**PROMPT**
Your answer should be an exact copy of all the entries, free of pictures.

**INFORMATION**
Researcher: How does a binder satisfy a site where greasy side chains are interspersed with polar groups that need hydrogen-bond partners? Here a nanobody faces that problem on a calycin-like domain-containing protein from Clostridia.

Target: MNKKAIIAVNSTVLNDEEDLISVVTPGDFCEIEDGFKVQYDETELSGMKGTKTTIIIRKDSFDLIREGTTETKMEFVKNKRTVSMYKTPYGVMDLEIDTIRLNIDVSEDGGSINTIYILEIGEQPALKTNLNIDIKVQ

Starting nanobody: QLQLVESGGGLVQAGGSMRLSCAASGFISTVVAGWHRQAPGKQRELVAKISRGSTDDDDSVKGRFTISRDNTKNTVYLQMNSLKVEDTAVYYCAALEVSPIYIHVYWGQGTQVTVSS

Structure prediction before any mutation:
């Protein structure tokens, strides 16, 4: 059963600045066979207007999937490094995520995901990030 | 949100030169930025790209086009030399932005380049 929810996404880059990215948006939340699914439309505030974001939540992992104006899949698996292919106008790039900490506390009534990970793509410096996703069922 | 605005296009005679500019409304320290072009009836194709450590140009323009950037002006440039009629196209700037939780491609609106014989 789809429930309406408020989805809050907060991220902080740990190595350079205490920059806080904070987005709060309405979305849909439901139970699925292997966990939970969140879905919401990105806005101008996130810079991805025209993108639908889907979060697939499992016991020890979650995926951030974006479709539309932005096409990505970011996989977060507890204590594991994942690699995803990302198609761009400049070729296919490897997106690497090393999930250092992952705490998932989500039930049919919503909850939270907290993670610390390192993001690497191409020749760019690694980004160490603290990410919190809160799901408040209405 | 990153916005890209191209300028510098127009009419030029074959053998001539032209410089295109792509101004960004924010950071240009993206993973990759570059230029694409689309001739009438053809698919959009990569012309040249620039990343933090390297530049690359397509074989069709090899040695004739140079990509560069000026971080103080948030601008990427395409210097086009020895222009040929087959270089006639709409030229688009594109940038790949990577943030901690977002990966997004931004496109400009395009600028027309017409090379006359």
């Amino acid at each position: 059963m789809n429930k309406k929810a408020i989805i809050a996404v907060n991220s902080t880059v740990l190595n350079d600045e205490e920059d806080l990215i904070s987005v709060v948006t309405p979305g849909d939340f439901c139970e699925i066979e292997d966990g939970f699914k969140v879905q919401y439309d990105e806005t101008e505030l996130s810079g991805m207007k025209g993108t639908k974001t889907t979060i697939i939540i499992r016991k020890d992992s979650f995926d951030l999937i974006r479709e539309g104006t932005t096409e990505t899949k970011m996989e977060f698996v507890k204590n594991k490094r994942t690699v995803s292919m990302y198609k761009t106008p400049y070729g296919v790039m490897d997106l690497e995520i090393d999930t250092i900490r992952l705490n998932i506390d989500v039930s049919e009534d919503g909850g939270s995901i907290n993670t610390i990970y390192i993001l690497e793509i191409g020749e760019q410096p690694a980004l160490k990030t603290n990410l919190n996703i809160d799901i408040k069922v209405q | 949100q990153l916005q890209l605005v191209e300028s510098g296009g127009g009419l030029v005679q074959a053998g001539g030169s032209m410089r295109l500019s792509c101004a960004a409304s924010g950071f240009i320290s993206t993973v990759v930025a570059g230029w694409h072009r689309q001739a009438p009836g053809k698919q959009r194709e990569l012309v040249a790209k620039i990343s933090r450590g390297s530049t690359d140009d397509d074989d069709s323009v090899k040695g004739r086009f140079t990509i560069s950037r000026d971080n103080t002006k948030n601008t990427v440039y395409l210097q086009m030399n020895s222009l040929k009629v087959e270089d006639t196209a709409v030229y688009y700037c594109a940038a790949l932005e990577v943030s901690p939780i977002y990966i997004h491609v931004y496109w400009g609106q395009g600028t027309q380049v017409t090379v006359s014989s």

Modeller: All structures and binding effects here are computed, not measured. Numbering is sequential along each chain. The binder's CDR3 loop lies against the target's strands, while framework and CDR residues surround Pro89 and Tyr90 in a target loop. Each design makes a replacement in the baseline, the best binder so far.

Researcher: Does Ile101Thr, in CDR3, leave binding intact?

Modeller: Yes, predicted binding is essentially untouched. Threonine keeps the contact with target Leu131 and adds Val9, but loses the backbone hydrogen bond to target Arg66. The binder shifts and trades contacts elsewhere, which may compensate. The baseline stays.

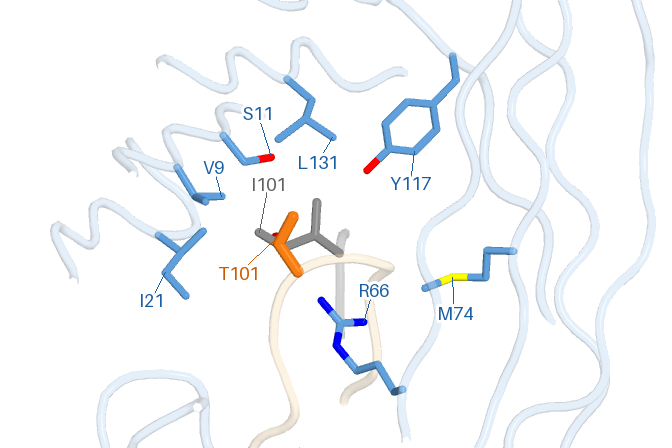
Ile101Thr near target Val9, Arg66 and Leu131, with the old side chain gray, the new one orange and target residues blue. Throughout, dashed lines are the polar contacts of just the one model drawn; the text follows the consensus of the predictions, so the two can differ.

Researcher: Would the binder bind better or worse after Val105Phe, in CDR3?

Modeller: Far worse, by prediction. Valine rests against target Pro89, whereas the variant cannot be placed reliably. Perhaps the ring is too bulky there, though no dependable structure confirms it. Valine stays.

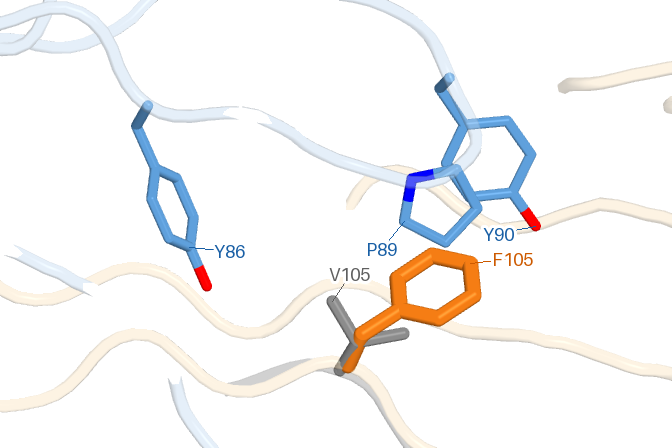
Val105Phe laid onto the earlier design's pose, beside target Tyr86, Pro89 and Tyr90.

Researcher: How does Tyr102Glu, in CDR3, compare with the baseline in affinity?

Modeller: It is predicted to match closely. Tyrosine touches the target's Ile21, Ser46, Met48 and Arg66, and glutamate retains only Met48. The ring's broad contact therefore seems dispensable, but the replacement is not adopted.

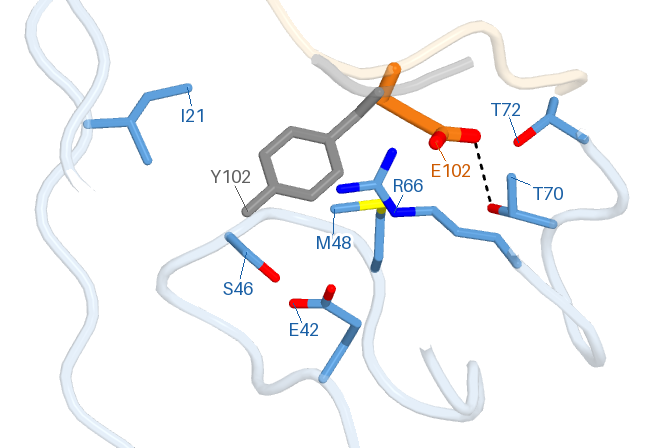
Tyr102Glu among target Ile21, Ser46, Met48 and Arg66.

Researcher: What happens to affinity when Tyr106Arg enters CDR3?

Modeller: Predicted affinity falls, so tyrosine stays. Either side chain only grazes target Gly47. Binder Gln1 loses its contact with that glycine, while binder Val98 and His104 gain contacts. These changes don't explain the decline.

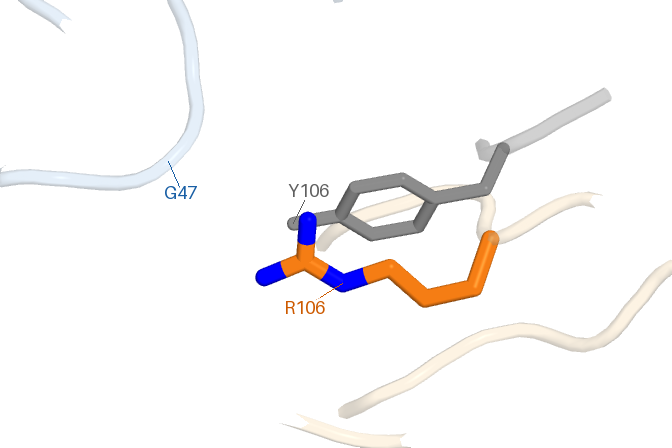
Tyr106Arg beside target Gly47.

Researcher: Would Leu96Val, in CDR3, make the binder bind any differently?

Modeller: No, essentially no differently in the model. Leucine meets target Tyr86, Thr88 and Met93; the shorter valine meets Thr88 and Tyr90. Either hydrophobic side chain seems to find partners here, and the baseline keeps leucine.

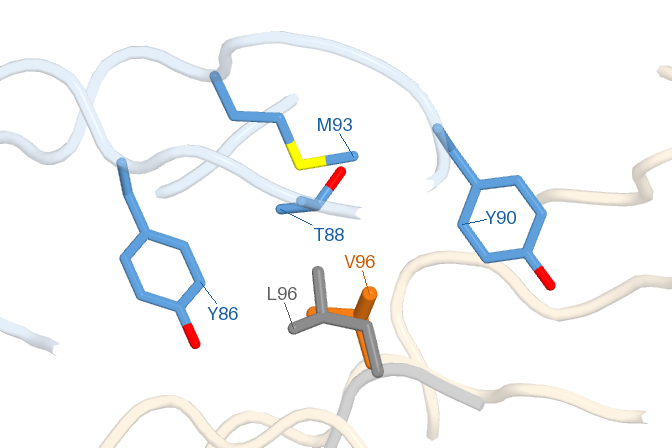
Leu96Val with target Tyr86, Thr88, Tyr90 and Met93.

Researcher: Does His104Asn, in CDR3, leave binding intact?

**RESULT**
Researcher: How does a binder satisfy a site where greasy side chains are interspersed with polar groups that need hydrogen-bond partners? Here a nanobody faces that problem on a calycin-like domain-containing protein from Clostridia.

Target: MNKKAIIAVNSTVLNDEEDLISVVTPGDFCEIEDGFKVQYDETELSGMKGTKTTIIIRKDSFDLIREGTTETKMEFVKNKRTVSMYKTPYGVMDLEIDTIRLNIDVSEDGGSINTIYILEIGEQPALKTNLNIDIKVQ

Starting nanobody: QLQLVESGGGLVQAGGSMRLSCAASGFISTVVAGWHRQAPGKQRELVAKISRGSTDDDDSVKGRFTISRDNTKNTVYLQMNSLKVEDTAVYYCAALEVSPIYIHVYWGQGTQVTVSS

Structure prediction before any mutation:
């Protein structure tokens, strides 16, 4: 059963600045066979207007999937490094995520995901990030 | 949100030169930025790209086009030399932005380049 929810996404880059990215948006939340699914439309505030974001939540992992104006899949698996292919106008790039900490506390009534990970793509410096996703069922 | 605005296009005679500019409304320290072009009836194709450590140009323009950037002006440039009629196209700037939780491609609106014989 789809429930309406408020989805809050907060991220902080740990190595350079205490920059806080904070987005709060309405979305849909439901139970699925292997966990939970969140879905919401990105806005101008996130810079991805025209993108639908889907979060697939499992016991020890979650995926951030974006479709539309932005096409990505970011996989977060507890204590594991994942690699995803990302198609761009400049070729296919490897997106690497090393999930250092992952705490998932989500039930049919919503909850939270907290993670610390390192993001690497191409020749760019690694980004160490603290990410919190809160799901408040209405 | 990153916005890209191209300028510098127009009419030029074959053998001539032209410089295109792509101004960004924010950071240009993206993973990759570059230029694409689309001739009438053809698919959009990569012309040249620039990343933090390297530049690359397509074989069709090899040695004739140079990509560069000026971080103080948030601008990427395409210097086009020895222009040929087959270089006639709409030229688009594109940038790949990577943030901690977002990966997004931004496109400009395009600028027309017409090379006359």
């Amino acid at each position: 059963m789809n429930k309406k929810a408020i989805i809050a996404v907060n991220s902080t880059v740990l190595n350079d600045e205490e920059d806080l990215i904070s987005v709060v948006t309405p979305g849909d939340f439901c139970e699925i066979e292997d966990g939970f699914k969140v879905q919401y439309d990105e806005t101008e505030l996130s810079g991805m207007k025209g993108t639908k974001t889907t979060i697939i939540i499992r016991k020890d992992s979650f995926d951030l999937i974006r479709e539309g104006t932005t096409e990505t899949k970011m996989e977060f698996v507890k204590n594991k490094r994942t690699v995803s292919m990302y198609k761009t106008p400049y070729g296919v790039m490897d997106l690497e995520i090393d999930t250092i900490r992952l705490n998932i506390d989500v039930s049919e009534d919503g909850g939270s995901i907290n993670t610390i990970y390192i993001l690497e793509i191409g020749e760019q410096p690694a980004l160490k990030t603290n990410l919190n996703i809160d799901i408040k069922v209405q | 949100q990153l916005q890209l605005v191209e300028s510098g296009g127009g009419l030029v005679q074959a053998g001539g030169s032209m410089r295109l500019s792509c101004a960004a409304s924010g950071f240009i320290s993206t993973v990759v930025a570059g230029w694409h072009r689309q001739a009438p009836g053809k698919q959009r194709e990569l012309v040249a790209k620039i990343s933090r450590g390297s530049t690359d140009d397509d074989d069709s323009v090899k040695g004739r086009f140079t990509i560069s950037r000026d971080n103080t002006k948030n601008t990427v440039y395409l210097q086009m030399n020895s222009l040929k009629v087959e270089d006639t196209a709409v030229y688009y700037c594109a940038a790949l932005e990577v943030s901690p939780i977002y990966i997004h491609v931004y496109w400009g609106q395009g600028t027309q380049v017409t090379v006359s014989s």

Modeller: All structures and binding effects here are computed, not measured. Numbering is sequential along each chain. The binder's CDR3 loop lies against the target's strands, while framework and CDR residues surround Pro89 and Tyr90 in a target loop. Each design makes a replacement in the baseline, the best binder so far.

Researcher: Does Ile101Thr, in CDR3, leave binding intact?

Modeller: Yes, predicted binding is essentially untouched. Threonine keeps the contact with target Leu131 and adds Val9, but loses the backbone hydrogen bond to target Arg66. The binder shifts and trades contacts elsewhere, which may compensate. The baseline stays.

Ile101Thr near target Val9, Arg66 and Leu131, with the old side chain gray, the new one orange and target residues blue. Throughout, dashed lines are the polar contacts of just the one model drawn; the text follows the consensus of the predictions, so the two can differ.

Researcher: Would the binder bind better or worse after Val105Phe, in CDR3?

Modeller: Far worse, by prediction. Valine rests against target Pro89, whereas the variant cannot be placed reliably. Perhaps the ring is too bulky there, though no dependable structure confirms it. Valine stays.

Val105Phe laid onto the earlier design's pose, beside target Tyr86, Pro89 and Tyr90.

Researcher: How does Tyr102Glu, in CDR3, compare with the baseline in affinity?

Modeller: It is predicted to match closely. Tyrosine touches the target's Ile21, Ser46, Met48 and Arg66, and glutamate retains only Met48. The ring's broad contact therefore seems dispensable, but the replacement is not adopted.

Tyr102Glu among target Ile21, Ser46, Met48 and Arg66.

Researcher: What happens to affinity when Tyr106Arg enters CDR3?

Modeller: Predicted affinity falls, so tyrosine stays. Either side chain only grazes target Gly47. Binder Gln1 loses its contact with that glycine, while binder Val98 and His104 gain contacts. These changes don't explain the decline.

Tyr106Arg beside target Gly47.

Researcher: Would Leu96Val, in CDR3, make the binder bind any differently?

Modeller: No, essentially no differently in the model. Leucine meets target Tyr86, Thr88 and Met93; the shorter valine meets Thr88 and Tyr90. Either hydrophobic side chain seems to find partners here, and the baseline keeps leucine.

Leu96Val with target Tyr86, Thr88, Tyr90 and Met93.

Researcher: Does His104Asn, in CDR3, leave binding intact?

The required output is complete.